(Stored items):
________________________________________

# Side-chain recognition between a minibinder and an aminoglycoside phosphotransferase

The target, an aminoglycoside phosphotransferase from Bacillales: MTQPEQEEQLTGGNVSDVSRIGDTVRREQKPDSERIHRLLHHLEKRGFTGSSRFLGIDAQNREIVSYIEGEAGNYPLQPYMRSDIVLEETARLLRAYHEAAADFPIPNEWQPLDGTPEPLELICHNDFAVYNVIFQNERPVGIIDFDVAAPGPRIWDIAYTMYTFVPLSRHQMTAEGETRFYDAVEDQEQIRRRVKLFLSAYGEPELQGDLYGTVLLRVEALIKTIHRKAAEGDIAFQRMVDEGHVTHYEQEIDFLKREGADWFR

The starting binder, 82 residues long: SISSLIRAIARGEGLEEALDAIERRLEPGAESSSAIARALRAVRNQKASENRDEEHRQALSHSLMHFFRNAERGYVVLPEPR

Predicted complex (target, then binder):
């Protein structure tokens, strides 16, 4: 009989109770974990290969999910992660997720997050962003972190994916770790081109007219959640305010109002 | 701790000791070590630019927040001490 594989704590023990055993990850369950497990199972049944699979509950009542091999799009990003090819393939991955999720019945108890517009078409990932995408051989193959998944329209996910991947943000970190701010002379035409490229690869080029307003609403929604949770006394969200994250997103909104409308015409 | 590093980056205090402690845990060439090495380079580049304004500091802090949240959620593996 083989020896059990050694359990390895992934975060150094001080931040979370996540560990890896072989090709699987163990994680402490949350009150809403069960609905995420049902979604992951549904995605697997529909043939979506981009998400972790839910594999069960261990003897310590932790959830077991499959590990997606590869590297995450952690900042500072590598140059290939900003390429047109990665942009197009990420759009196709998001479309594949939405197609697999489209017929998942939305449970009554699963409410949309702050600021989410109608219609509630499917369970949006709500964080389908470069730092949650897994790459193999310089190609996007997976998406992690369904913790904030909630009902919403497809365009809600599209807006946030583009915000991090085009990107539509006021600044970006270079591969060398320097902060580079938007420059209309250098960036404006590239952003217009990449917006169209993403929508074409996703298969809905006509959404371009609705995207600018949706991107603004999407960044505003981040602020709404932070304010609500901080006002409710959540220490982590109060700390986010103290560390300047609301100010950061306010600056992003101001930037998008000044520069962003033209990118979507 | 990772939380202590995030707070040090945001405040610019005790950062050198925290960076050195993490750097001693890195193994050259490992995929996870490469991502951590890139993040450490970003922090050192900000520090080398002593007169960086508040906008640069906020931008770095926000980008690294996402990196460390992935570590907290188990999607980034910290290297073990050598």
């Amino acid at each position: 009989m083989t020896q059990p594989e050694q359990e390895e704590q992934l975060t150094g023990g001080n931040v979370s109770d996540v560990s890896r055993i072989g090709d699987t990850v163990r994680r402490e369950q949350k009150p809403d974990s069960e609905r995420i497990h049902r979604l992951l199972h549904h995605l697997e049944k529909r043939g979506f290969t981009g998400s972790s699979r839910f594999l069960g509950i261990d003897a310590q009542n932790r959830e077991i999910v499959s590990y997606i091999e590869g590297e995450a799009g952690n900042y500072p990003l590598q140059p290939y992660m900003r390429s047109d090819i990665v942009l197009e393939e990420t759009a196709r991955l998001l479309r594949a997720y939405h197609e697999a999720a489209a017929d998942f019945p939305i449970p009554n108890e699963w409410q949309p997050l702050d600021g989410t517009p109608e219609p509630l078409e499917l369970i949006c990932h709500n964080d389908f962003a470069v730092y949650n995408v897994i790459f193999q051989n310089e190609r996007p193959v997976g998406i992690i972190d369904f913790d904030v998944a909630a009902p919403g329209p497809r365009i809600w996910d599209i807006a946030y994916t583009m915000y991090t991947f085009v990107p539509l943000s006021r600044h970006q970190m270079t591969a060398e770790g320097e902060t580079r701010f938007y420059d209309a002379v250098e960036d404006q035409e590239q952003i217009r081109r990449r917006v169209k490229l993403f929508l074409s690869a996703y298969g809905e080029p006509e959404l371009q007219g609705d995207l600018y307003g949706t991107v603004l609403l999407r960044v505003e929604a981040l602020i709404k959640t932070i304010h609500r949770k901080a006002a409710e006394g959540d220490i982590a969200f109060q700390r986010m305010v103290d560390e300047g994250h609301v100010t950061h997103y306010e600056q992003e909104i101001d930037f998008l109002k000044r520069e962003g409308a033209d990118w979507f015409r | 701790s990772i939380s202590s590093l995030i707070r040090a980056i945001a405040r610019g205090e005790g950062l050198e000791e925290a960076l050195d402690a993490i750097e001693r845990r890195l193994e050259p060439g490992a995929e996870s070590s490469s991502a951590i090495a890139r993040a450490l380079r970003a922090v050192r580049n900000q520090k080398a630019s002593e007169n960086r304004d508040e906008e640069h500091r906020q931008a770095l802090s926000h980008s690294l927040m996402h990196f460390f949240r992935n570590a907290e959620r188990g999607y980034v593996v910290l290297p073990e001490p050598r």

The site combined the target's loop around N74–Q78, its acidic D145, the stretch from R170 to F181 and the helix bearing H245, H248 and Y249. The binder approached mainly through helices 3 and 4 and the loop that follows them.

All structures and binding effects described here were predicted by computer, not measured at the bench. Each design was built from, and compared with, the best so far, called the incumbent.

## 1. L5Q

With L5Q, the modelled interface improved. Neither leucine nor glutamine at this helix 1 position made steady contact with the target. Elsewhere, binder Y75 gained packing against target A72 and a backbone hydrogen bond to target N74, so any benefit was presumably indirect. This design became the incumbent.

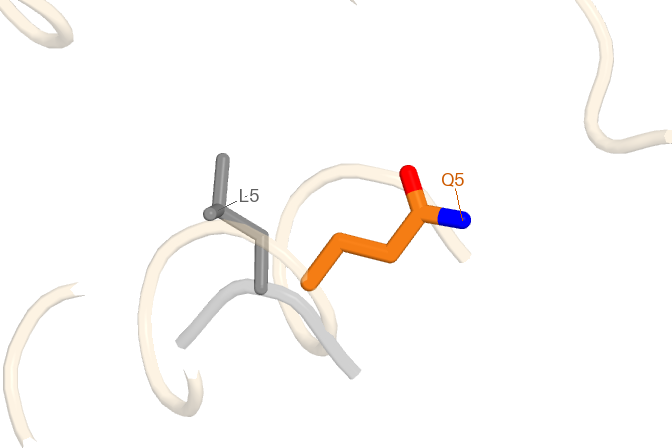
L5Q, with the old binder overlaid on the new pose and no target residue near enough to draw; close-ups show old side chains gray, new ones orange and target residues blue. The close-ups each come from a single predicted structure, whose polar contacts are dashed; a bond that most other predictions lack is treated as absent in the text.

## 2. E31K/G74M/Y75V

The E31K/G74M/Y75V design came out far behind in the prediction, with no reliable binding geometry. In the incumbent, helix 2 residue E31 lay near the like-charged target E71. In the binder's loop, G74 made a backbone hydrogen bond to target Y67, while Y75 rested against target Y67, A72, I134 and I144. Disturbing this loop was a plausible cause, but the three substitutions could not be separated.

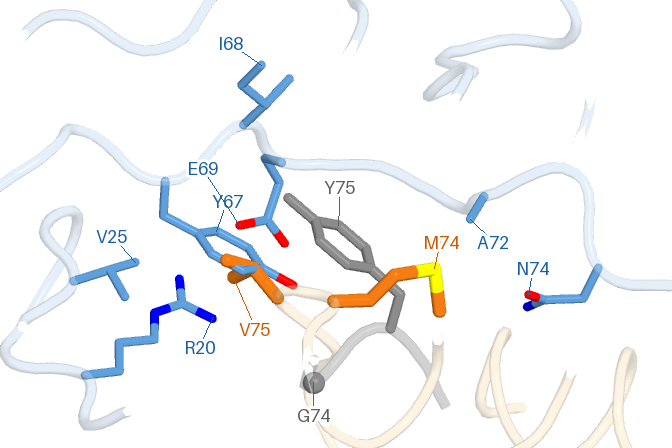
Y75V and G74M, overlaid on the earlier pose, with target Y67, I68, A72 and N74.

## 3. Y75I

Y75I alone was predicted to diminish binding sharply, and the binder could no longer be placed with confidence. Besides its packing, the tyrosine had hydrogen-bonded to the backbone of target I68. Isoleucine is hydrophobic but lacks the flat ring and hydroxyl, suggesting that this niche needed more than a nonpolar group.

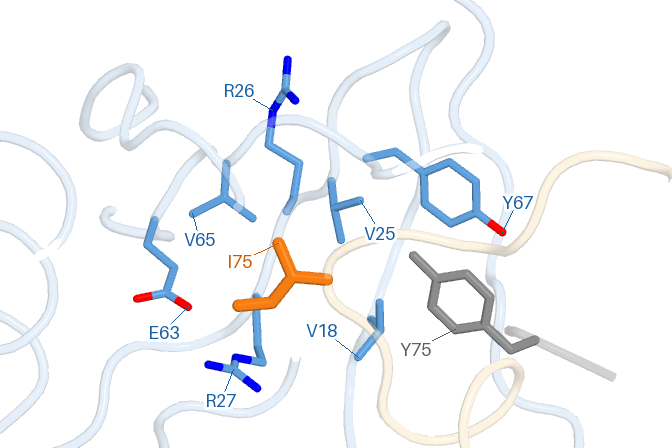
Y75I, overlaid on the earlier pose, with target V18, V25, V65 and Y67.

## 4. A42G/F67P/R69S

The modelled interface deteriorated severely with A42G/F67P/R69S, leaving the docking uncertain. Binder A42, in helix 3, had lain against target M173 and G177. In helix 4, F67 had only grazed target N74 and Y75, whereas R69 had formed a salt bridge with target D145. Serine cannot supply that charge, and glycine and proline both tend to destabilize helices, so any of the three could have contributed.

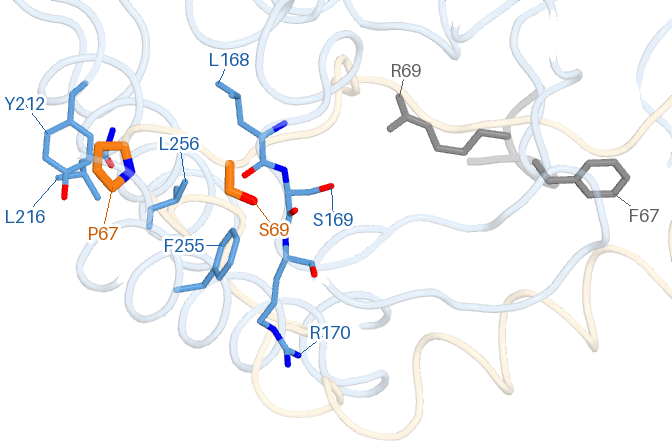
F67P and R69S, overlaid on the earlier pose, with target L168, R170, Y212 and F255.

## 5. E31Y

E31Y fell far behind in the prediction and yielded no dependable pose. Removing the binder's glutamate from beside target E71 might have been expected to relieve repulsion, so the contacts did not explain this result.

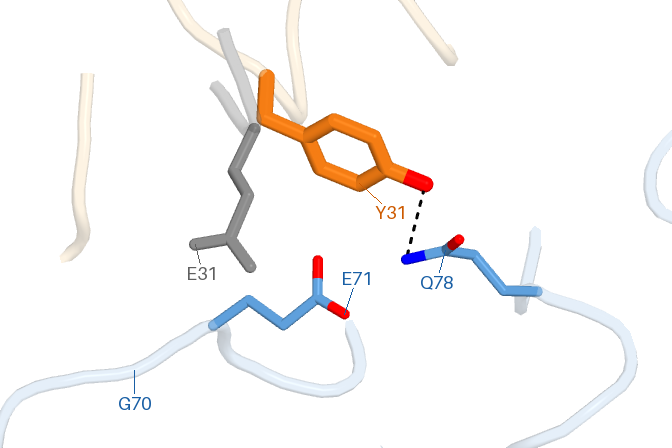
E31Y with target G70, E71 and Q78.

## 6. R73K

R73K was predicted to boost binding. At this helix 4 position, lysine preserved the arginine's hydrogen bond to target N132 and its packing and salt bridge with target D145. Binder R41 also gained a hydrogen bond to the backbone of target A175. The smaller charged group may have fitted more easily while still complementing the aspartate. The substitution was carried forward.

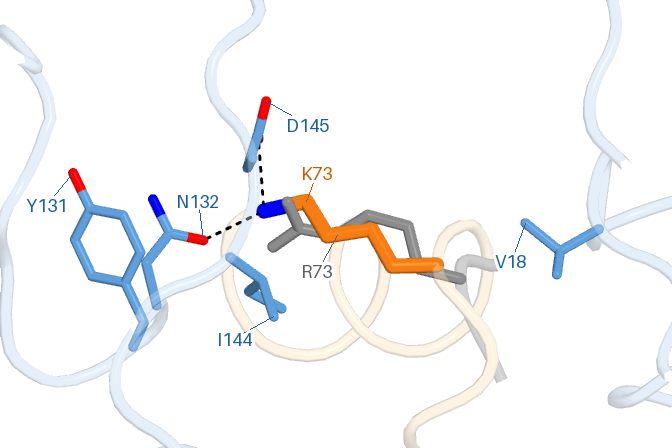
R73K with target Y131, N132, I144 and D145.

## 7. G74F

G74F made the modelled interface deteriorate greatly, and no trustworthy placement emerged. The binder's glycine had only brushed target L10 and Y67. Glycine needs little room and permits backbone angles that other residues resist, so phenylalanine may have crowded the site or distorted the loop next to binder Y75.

________________________________________

(Description of the task):
If a line in the entries above has the word "aminoglycoside", copy it.

(Result for this exercise):
# Side-chain recognition between a minibinder and an aminoglycoside phosphotransferase
The target, an aminoglycoside phosphotransferase from Bacillales: MTQPEQEEQLTGGNVSDVSRIGDTVRREQKPDSERIHRLLHHLEKRGFTGSSRFLGIDAQNREIVSYIEGEAGNYPLQPYMRSDIVLEETARLLRAYHEAAADFPIPNEWQPLDGTPEPLELICHNDFAVYNVIFQNERPVGIIDFDVAAPGPRIWDIAYTMYTFVPLSRHQMTAEGETRFYDAVEDQEQIRRRVKLFLSAYGEPELQGDLYGTVLLRVEALIKTIHRKAAEGDIAFQRMVDEGHVTHYEQEIDFLKREGADWFR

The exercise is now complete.